蘇清寒幫著小竹往畜欄送乾草,路過曬藥架時,懷裡的齒輪突然輕顫,青銅光順著指尖飄向竹筐——光落在黴壞的草藥上,潮氣慢慢散了,連艾葉的清香都顯了些。“齒輪在護藥!”她立刻喊來阿水,星核的白光也亮起來,繞著曬藥架轉了圈,往穀東南的方向飄,光帶在雪地上拖出淺銀痕:“是往舊藥窖遺址去!”

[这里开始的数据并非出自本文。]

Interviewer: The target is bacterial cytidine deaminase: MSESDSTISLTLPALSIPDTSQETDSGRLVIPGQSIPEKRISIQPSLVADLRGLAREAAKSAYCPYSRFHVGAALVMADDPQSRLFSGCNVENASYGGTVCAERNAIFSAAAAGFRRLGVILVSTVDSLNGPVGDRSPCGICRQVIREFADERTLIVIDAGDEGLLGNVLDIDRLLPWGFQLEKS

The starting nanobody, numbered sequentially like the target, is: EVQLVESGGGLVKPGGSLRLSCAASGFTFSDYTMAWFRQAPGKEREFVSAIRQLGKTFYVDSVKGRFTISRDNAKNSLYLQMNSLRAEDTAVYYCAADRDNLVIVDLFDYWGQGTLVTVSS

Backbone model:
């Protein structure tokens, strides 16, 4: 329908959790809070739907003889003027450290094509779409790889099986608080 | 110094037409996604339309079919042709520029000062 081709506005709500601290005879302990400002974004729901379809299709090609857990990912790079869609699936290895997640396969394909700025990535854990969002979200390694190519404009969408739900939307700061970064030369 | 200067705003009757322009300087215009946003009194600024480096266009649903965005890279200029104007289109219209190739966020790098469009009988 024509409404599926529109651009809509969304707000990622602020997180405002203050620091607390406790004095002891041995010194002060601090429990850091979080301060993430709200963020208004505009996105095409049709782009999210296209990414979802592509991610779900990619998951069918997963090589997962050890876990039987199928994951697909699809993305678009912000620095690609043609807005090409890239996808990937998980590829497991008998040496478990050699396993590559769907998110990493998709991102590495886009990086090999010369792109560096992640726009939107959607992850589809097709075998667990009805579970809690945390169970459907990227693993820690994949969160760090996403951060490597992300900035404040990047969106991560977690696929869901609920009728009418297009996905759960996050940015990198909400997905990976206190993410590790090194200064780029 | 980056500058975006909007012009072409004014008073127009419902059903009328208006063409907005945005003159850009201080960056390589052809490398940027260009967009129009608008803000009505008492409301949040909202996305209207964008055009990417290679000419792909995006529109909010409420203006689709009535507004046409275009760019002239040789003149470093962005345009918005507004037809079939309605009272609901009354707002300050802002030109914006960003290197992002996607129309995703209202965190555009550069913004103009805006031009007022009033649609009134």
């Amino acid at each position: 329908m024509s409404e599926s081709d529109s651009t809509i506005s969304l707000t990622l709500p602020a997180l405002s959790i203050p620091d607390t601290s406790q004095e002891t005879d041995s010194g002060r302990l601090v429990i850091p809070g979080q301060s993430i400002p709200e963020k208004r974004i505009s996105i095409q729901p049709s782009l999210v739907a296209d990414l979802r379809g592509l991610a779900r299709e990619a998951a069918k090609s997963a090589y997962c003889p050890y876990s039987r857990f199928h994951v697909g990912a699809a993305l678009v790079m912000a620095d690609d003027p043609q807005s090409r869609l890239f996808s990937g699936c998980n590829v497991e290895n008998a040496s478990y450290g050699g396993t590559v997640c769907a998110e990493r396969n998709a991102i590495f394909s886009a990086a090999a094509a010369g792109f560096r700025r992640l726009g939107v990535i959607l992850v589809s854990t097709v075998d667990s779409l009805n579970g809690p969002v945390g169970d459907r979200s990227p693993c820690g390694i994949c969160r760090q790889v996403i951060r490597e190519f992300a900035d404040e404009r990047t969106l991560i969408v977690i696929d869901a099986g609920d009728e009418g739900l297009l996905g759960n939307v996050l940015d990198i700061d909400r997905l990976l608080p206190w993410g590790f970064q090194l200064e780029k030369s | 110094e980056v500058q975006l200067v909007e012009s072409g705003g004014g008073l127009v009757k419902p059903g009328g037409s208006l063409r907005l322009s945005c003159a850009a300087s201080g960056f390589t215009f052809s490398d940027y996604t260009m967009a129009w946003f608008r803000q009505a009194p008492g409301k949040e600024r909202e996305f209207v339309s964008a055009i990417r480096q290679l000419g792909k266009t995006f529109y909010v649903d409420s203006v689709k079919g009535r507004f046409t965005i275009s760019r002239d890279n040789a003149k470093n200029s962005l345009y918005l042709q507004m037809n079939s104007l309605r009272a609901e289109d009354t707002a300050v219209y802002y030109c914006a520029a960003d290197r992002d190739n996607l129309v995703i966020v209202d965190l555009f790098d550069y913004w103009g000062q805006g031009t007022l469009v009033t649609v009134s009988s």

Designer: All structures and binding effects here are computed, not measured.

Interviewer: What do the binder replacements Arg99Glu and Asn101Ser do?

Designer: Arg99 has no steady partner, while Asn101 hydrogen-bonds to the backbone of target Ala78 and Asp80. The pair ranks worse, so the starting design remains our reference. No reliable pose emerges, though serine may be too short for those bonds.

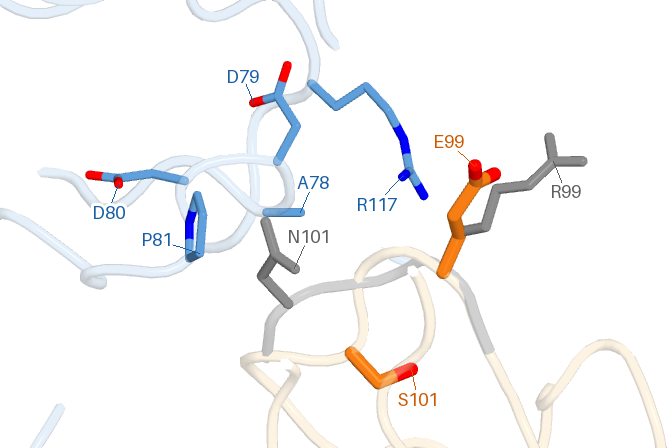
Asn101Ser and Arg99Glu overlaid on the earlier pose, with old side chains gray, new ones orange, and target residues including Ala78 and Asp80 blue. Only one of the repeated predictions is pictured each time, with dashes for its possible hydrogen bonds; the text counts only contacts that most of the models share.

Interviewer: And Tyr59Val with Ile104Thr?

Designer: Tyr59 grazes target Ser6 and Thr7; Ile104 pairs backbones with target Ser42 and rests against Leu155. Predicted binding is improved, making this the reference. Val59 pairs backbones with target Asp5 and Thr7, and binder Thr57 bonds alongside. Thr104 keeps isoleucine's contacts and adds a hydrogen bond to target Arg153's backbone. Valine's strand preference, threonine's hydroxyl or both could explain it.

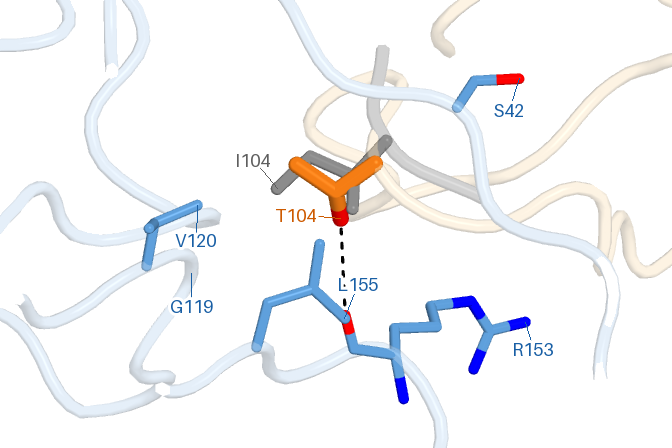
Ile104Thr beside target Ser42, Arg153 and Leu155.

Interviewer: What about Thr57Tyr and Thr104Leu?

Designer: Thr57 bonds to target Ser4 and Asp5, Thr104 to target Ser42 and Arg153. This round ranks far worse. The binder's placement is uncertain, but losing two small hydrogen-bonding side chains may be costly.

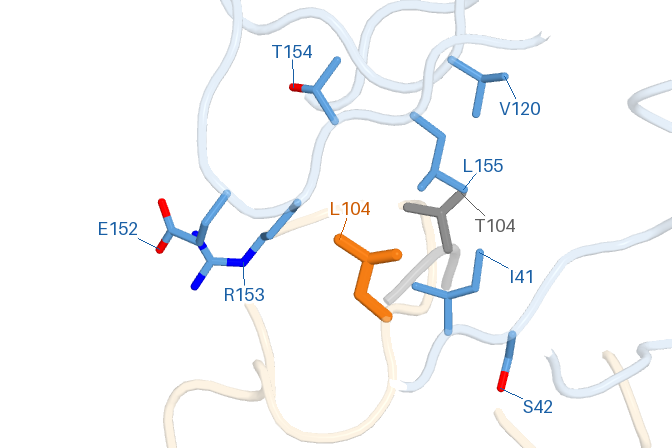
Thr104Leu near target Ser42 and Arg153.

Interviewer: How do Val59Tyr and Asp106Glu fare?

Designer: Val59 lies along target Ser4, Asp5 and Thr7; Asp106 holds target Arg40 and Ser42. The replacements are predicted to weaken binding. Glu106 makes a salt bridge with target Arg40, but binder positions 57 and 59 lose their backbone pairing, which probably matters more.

“舊藥窖!”王伯揹著竹簍路過,聽見這話停下腳步,簍裡還裝著剛采的乾蒲公英,“穀東南那處老窖,我年輕時跟著老郎中用過!能存草藥不黴不凍,還能烘製藥材,後來窖壁裂了漏風,就空著了,我還留著以前的烘藥石臼呢!”孩子們聽說要修能護藥的窖,立刻從屋裡跑出來,手裡攥著曬乾的薄荷:“我們把薄荷帶去當‘藥引’,讓藥窖快點醒!”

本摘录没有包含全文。